Martin Luther has been credited with saying that a person needs to be converted three times. A person’s heart and head first need to be converted and then his or her wallet. This can certainly be seen in the life of many “good” Christians.” People can be diligent in their worship, actively serve on congregational committees, participate in Bible study and still not financially support God’s work through the congregation or the larger church. They may be willing to offer their time and talents to the Lord, but any treasure is theirs.
It is almost impossible to release our death grip on money. From the view of the world, money defines our net worth and our self-worth. Money communicates whether we are a success or a failure. Money is our security—both our emergency fund and our retirement fund. In the world’s culture, money needs to be sought and accumulated.

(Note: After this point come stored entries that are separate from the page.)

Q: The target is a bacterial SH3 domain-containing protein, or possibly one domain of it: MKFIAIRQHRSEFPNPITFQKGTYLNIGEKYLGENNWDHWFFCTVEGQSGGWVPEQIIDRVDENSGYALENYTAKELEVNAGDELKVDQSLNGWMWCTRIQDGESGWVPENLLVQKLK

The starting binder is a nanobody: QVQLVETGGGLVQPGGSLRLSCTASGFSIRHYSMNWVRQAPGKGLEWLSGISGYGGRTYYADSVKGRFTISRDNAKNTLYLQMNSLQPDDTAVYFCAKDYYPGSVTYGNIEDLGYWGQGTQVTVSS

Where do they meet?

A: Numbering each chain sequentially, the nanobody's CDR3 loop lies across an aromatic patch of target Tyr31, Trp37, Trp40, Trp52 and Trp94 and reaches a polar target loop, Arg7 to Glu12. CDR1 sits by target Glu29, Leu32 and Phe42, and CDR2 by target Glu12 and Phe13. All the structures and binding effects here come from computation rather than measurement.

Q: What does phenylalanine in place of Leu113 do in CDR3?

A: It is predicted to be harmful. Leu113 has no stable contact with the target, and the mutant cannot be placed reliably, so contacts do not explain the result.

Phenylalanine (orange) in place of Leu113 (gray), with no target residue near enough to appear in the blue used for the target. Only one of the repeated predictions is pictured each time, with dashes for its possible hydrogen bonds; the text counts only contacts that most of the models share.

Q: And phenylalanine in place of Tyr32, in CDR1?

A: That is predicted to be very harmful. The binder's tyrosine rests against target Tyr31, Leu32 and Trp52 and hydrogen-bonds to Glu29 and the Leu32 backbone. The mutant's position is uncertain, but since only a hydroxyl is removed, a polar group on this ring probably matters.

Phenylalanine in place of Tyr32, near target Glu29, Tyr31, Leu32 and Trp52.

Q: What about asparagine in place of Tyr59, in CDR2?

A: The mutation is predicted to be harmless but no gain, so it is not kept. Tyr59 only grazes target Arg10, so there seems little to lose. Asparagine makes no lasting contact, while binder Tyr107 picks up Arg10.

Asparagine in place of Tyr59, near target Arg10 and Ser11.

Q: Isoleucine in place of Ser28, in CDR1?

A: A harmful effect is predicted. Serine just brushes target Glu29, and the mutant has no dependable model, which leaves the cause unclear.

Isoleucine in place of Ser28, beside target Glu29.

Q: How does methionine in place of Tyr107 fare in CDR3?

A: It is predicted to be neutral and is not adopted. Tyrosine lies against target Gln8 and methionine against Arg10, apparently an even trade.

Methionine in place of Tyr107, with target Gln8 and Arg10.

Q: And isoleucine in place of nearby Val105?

God’s kingdom offers a radically different view. Our self-worth is defined by our Lord—God so loved the world that God gave us his son. God never calls us to success, God is more concerned with obedience and our richest reward is the praise, “Well done my good and faithful servant.” Our security is in God’s steadfast love, unconditional forgiveness, and overwhelming grace—God’s presence and power. Money is only a gift that we have been given to manage. Money is something to share rather than hoard.
We are much richer when we remove money from the “Bank of the World” and deposit it in God’s Treasury. The returns are unimaginably greater.
Precious Lord, give us the power to release our hold on the things of this world—especially money. From our closed fists may we open our hands and receive the gifts that you have for us. Amen.